To resolve this problem, we first 301 redirected the 2021 page to the 2022 page to ensure that the appropriate information reaches the consumer. Second, we requested an indexing of the 2022 page which took a while but was eventually done. Once the 2022 page was indexed, we removed the 301 redirect from the 2021 page. And finally, we modified the title tag for the 2021 page, renamed it redirected the old link, and removed the duplicate content, in case the bot returns to look at these pages. Of course, the time is worthwhile to make sure the page is found!
We encourage you to use more descriptive meta titles, for example if 2021 alphabet soup series is about Diversity, Equity & Inclusion then the meta title of the Diversity-Equity-Inclusion-series page should be 2021 Diversity, Equity & Inclusion program for 2021 alphabet soup series, and for the Disability-Justice-Series page(2022 alphabet soup series) the meta title may be Disability Justice program for 2022 alphabet soup series.

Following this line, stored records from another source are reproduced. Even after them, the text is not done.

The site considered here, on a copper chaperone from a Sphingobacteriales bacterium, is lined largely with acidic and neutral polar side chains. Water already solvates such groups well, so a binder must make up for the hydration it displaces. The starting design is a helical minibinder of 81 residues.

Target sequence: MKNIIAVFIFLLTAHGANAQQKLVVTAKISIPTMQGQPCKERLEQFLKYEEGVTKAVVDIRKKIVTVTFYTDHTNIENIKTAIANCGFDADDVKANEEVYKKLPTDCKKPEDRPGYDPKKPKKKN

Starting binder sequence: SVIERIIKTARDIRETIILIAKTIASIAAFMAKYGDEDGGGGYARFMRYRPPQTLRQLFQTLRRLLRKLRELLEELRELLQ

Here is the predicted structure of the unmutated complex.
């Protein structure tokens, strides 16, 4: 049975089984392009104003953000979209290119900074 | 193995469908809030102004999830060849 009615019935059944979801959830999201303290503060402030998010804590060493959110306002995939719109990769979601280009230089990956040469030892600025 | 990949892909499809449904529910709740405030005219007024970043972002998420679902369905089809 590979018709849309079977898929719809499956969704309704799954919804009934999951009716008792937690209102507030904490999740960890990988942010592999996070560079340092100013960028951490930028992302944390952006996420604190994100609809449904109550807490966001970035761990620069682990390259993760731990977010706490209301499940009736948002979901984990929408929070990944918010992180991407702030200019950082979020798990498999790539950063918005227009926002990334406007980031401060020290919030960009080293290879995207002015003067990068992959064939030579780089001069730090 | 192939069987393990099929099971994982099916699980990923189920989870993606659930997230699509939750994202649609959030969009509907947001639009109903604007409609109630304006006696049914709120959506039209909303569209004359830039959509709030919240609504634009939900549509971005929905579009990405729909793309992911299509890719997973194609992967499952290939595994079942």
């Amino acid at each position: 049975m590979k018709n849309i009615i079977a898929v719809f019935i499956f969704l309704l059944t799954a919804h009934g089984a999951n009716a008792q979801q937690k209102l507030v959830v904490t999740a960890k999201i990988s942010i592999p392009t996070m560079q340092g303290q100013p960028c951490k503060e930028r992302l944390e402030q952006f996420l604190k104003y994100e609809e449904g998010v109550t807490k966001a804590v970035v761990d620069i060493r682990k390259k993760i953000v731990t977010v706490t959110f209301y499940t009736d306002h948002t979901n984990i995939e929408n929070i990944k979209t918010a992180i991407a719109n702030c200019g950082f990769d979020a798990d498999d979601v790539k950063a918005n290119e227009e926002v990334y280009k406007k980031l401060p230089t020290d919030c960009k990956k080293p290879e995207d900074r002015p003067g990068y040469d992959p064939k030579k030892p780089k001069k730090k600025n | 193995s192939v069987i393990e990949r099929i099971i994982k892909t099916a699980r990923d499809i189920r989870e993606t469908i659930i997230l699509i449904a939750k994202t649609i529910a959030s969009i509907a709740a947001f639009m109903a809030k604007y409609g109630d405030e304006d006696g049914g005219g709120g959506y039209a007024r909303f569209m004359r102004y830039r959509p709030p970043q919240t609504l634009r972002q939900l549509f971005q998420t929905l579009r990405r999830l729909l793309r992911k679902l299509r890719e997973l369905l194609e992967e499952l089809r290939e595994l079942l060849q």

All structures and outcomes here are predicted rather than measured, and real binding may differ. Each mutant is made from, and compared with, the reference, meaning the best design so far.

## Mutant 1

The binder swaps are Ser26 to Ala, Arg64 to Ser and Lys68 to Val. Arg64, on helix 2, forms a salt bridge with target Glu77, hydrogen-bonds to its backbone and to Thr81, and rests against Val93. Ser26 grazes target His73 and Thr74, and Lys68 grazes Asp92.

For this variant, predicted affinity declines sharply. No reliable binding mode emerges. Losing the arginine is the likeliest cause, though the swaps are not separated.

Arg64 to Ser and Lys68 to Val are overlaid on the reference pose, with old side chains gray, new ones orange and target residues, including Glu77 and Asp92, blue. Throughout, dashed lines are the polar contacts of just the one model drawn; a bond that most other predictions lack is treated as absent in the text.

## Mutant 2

This rule is applicable if you are a presenting organization or have shows of your own and choose to have topical series included and is not necessarily the same for those membership organizations that hold annual conferences, or if you have e-commerce or content site. Googlebot is smart enough to tell the difference and treats them differently.
But no matter what kind of site you have, at the end of the day, you should have an indexing strategy in mind, and create a well-optimized site map and avoid duplicate content.